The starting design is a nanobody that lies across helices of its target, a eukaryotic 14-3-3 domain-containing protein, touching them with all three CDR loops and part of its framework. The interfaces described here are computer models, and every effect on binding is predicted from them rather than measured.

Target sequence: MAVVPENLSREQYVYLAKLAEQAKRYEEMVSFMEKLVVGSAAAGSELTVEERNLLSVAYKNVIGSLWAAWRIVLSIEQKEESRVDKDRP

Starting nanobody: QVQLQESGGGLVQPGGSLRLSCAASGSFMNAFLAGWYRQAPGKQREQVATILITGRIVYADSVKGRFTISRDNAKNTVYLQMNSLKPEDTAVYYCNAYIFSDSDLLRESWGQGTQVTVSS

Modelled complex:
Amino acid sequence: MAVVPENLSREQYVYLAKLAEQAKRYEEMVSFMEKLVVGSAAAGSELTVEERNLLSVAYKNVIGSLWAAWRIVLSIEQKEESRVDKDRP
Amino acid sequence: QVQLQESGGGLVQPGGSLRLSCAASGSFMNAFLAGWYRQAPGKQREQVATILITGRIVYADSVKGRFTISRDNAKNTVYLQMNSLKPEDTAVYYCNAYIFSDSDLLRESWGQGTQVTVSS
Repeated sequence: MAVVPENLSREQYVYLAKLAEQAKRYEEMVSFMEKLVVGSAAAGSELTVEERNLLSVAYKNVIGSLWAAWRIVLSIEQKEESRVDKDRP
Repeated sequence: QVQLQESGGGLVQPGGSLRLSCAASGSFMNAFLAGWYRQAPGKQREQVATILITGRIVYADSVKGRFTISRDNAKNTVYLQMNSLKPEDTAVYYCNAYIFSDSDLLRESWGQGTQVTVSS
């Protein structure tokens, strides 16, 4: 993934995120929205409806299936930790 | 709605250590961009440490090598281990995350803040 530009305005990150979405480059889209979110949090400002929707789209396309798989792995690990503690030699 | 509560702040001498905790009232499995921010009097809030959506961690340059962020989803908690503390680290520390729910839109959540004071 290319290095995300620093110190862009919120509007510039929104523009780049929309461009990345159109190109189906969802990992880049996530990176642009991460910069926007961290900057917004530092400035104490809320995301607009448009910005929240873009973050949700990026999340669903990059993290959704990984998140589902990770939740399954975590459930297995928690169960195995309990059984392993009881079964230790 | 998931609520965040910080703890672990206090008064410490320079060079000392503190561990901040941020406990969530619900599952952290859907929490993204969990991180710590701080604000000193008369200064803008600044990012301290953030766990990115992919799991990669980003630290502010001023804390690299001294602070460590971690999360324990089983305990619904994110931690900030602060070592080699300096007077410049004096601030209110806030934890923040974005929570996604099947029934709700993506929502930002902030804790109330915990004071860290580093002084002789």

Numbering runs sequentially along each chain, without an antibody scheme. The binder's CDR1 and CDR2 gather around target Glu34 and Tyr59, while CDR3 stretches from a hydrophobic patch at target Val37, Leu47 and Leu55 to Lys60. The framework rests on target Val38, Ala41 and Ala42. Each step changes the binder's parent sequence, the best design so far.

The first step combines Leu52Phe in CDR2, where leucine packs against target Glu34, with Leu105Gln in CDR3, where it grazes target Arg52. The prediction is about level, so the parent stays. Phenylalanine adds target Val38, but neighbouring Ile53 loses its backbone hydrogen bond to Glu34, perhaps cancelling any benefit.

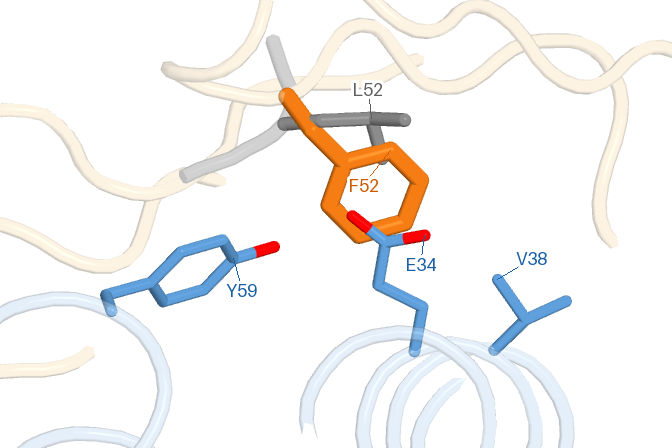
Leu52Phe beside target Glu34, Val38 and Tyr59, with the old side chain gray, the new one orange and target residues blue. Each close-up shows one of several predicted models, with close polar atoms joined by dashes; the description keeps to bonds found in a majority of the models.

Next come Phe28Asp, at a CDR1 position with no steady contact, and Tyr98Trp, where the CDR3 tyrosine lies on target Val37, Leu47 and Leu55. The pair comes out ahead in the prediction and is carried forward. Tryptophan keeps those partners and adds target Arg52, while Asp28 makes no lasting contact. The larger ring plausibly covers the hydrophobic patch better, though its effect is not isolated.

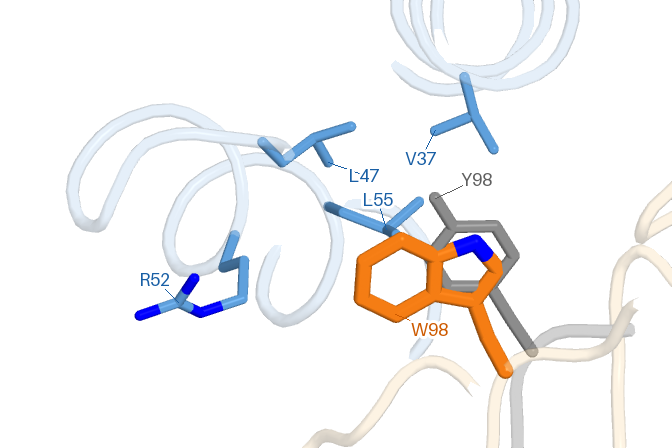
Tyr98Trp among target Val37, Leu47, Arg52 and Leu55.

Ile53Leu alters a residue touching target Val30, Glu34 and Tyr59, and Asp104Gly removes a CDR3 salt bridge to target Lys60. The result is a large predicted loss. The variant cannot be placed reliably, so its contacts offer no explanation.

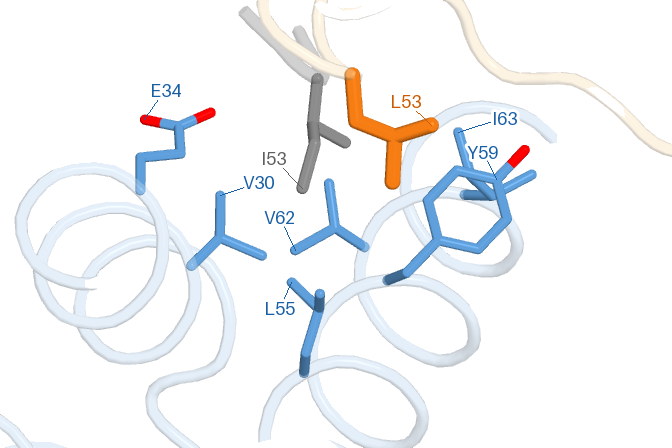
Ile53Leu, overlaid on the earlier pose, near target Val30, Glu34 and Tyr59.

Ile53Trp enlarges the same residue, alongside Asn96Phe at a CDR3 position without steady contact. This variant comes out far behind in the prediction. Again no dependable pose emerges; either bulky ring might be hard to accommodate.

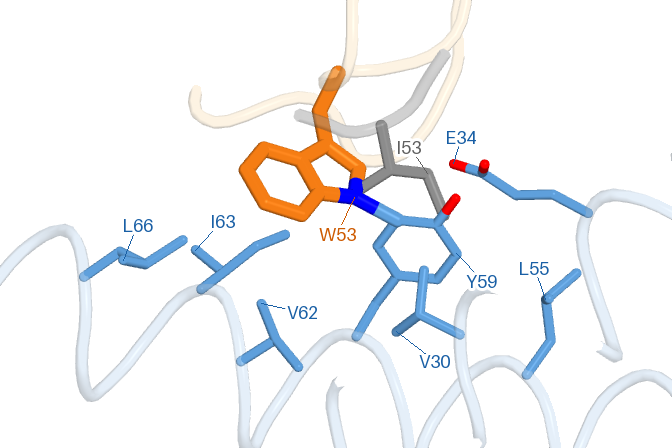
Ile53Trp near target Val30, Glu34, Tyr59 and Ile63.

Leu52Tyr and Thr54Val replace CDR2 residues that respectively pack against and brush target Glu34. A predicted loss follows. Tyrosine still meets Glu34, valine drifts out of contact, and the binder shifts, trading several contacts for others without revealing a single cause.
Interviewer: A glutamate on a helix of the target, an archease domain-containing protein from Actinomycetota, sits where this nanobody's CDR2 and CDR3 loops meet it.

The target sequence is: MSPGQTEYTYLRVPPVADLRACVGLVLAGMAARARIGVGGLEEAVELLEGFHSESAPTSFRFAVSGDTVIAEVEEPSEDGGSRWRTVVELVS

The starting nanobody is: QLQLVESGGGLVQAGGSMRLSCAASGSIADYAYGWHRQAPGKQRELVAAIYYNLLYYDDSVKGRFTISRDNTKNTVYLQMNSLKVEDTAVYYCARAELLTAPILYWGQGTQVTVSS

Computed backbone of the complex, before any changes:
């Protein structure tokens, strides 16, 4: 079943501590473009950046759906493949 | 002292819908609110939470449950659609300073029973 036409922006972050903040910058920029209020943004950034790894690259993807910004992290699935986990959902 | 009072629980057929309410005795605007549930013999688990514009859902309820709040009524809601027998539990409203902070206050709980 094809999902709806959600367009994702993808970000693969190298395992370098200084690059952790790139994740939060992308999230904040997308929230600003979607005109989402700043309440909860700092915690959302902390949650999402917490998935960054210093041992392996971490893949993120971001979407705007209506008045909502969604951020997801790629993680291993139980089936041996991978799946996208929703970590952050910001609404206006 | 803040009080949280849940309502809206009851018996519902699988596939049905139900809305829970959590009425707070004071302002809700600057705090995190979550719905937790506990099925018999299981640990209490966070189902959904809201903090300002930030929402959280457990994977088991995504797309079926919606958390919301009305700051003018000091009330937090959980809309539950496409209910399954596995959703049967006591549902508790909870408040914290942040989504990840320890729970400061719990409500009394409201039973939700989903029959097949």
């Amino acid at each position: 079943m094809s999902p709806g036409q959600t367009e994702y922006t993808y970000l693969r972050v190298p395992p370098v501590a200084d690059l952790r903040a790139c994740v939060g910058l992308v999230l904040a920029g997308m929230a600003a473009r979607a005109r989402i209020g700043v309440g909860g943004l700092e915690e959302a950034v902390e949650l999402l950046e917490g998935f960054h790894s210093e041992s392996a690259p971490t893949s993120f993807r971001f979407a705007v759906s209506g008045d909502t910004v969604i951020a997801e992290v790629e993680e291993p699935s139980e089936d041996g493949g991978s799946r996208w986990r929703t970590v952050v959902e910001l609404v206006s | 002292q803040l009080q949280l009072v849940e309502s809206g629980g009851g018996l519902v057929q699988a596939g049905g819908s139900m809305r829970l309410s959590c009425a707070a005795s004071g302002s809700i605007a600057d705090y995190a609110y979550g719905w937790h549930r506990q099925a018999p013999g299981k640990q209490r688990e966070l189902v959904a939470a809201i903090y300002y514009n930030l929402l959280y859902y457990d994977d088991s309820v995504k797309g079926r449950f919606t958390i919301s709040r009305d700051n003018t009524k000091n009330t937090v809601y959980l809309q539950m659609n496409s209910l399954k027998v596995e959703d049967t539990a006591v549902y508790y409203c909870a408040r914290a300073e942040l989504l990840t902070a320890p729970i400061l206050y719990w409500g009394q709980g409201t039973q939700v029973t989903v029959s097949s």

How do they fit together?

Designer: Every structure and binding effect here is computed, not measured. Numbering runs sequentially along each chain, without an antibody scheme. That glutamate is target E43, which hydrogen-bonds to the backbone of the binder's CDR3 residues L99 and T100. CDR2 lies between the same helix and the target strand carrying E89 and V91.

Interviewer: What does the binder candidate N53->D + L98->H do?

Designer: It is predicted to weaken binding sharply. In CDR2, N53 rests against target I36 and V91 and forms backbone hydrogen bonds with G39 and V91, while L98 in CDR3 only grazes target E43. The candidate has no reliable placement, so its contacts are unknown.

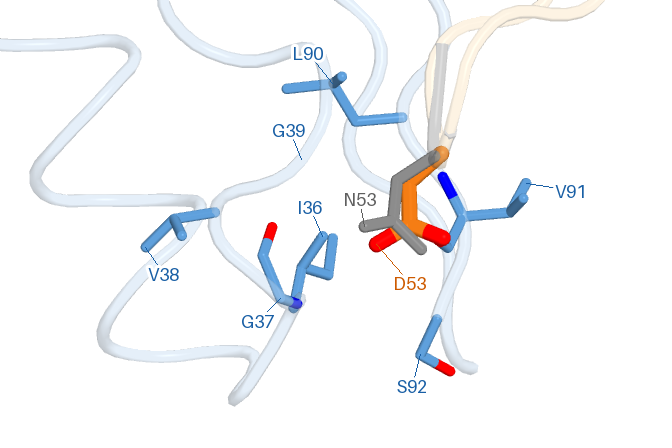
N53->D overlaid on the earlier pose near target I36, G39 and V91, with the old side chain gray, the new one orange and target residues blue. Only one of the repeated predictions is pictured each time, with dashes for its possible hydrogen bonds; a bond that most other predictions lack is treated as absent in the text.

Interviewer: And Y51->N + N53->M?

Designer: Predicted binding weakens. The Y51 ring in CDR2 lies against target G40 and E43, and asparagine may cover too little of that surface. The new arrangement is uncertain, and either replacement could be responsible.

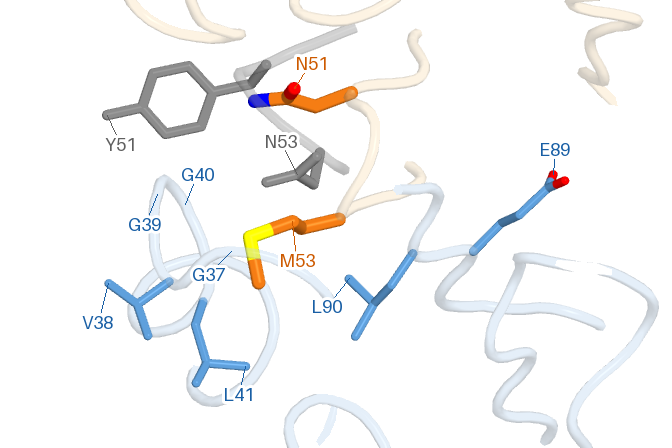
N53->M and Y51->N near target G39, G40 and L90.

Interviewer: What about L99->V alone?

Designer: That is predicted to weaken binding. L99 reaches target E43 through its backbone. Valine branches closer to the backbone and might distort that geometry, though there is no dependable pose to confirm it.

——————————

Task prompt. From the entries above, show each line that includes the string "earlier".

Result of this exercise.
Ile53Leu, overlaid on the earlier pose, near target Val30, Glu34 and Tyr59.
N53->D overlaid on the earlier pose near target I36, G39 and V91, with the old side chain gray, the new one orange and target residues blue. Only one of the repeated predictions is pictured each time, with dashes for its possible hydrogen bonds; a bond that most other predictions lack is treated as absent in the text.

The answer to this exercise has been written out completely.